1966年,我开始在军报副刊发表诗歌,那时军报文化处的诗歌编辑就是顾工,我的诗应该是经他手编辑发表的。
家许曾对我说,编辑部来稿最多的是诗歌,桌子上稿件堆得像小山一样。顾工一目十行,常常三下五除二就处理完毕,并自豪地说:沙里淘金,绝对不会漏掉好稿。
我也当过诗歌散文编辑,遇到过类似情况,对此深有同感,而且我的阅稿速度也极快。我自定的标准是,诗稿能不能用,看上10行就能得出结论,其他文稿以一页为限,10行或一页里不见思想、形象和文采,嚼不出半点味道,就应该淘汰。
关于如何选稿用稿,我从未和顾工交流过,只是私下想,干这类活的人,方法大致应是如此。否则,全篇通读,时间没了,人累了,搞得紧张兮兮,效果不见得就好。

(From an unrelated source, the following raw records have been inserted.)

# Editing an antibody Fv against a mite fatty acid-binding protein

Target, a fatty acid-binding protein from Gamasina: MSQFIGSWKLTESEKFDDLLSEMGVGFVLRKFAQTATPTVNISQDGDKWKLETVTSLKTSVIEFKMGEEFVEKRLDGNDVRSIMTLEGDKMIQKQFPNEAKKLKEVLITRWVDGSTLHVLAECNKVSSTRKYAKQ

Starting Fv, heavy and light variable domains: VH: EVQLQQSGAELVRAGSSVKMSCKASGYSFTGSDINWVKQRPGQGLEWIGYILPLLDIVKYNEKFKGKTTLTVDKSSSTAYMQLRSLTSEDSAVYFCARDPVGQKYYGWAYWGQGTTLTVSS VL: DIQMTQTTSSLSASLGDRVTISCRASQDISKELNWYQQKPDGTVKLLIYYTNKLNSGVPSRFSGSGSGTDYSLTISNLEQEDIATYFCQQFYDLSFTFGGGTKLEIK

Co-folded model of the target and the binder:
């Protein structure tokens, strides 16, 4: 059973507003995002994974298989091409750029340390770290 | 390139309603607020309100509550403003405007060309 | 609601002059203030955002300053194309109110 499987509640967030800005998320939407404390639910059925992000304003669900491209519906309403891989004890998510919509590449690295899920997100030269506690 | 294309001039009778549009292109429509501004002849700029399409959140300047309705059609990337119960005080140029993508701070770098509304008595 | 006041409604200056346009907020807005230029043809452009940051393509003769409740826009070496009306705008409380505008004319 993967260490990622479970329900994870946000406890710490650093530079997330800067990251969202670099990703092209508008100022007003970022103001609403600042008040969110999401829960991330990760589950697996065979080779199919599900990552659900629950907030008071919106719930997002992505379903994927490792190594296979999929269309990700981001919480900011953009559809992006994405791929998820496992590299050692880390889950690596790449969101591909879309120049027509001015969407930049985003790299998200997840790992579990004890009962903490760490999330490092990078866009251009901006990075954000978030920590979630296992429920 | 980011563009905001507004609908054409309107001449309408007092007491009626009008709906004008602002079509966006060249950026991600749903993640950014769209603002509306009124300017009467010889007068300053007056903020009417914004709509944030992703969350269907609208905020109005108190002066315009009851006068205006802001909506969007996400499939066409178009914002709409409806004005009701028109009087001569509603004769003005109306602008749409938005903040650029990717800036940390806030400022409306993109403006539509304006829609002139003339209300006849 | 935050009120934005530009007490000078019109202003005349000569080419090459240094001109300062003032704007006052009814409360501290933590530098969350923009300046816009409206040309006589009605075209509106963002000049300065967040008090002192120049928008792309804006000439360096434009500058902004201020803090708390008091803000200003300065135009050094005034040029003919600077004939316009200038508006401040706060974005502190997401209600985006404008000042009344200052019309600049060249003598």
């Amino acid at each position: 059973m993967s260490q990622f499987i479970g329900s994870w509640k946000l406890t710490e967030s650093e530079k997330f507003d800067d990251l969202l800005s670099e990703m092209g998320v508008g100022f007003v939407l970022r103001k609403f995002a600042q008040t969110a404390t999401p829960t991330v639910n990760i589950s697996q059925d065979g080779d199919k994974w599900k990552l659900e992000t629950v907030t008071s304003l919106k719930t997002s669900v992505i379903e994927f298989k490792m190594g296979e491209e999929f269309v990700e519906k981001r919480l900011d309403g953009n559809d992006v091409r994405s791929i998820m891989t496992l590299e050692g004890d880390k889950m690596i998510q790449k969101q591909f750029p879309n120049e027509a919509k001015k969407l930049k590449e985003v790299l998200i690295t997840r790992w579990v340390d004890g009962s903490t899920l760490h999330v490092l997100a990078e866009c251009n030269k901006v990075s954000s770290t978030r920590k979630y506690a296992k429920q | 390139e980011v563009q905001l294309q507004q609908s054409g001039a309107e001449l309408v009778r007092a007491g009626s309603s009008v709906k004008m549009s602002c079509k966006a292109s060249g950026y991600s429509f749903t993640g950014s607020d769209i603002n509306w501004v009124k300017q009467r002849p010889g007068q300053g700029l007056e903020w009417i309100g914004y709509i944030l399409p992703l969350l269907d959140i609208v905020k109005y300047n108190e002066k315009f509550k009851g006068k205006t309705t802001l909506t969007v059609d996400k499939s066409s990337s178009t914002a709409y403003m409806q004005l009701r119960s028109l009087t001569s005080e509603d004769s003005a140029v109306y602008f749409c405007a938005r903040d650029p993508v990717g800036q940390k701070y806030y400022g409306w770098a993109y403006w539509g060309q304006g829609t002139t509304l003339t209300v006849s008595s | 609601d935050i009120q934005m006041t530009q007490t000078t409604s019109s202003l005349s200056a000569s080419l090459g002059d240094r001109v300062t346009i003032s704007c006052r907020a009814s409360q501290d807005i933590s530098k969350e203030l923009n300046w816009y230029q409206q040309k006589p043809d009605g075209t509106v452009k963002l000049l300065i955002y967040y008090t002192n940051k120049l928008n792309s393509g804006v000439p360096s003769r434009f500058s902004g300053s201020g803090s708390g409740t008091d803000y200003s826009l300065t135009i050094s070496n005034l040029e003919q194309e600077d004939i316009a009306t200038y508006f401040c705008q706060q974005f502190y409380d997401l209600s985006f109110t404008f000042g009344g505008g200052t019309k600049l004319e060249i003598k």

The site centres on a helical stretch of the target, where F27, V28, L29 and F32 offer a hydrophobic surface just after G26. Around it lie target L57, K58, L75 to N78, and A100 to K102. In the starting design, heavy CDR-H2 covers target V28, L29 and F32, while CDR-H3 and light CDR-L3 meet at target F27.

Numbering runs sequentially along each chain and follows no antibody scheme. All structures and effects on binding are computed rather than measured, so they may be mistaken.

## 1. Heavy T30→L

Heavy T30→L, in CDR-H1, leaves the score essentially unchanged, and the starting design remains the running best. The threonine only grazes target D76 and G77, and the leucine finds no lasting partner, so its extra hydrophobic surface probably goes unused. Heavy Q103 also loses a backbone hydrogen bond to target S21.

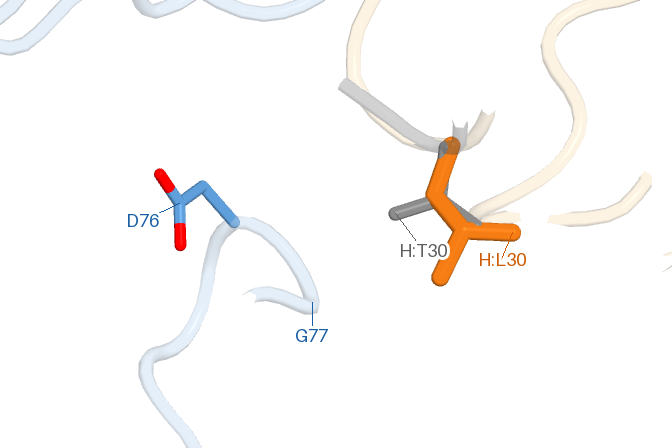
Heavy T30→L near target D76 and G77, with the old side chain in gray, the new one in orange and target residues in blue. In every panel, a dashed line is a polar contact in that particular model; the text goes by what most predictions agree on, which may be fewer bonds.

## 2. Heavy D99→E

不仅选稿,在采访写作上我俩也有相似之处。朋友们说,顾工下部队采访,采访本上只记了几行字,可回来后就能写出长篇的散文和报告文学。我不怀疑朋友所言的真实性,因为我自己也从来不是有闻必录,只记人名、地名和一些关键细节,自称“记忆坐标”,然后沿着这些“记忆坐标”去扩展感觉和想象,寻找思想和灵魂。所以,我自我觉得,和这位顾诗人灵犀相通,算是神交。
当然,我没有顾工的那份才情,那份桀骜不驯。
顾工编辑了一首刚入伍的新战士写的长诗《新兵之歌》,很有激情,写上大段赞赏的批语,钉上稿签,呈送给主编。主编看后,让顾工到他办公室去,见面后,用揶揄的口气问:“这是你编的诗?”
“嗯!”顾工对这样的居高临下和明知故问有些恼火。
“编诗,为什么一字不改?”
“我认为不需要改。”
“不改,要你这编辑干什么?”
“我认为不乱篡改作者的作品,这是当编辑必须具备的美德。”
顾工的顶撞,惹得主编发起火来:“这不是美德,而是懒惰!”
顾工寸步不让:“你认为这首诗不好,我可以收回。”
“不是要你收回,是要你修改!”
“我说过,我认为不需要修改!”
一个说要修改,一个说不需要修改,彼此互不让步,声音越来越大,引得编辑部众人围观,以为发生了什么大事。
争论无果。
顾工怒气冲冲地回到自己的办公室,迅即提笔写了辞职报告,递到了主编桌上。
事情不大,闹得很僵。
第二天,总编辑欧阳文找顾工到自己办公室谈话。这完全出乎顾工意料。更让他意外的是,欧阳文伸手相握,弯腰让座,笑脸倒茶,与主编态度迥然不同。总编辑何许人?老红军,开国中将。中将说,你来文化处编诗是我圈定的,怎么刚来就想走了呢?我也喜欢诗,在苏区就写过,但在诗歌领域你是名人,是专家,你是将军,我是小兵,我得向你学习。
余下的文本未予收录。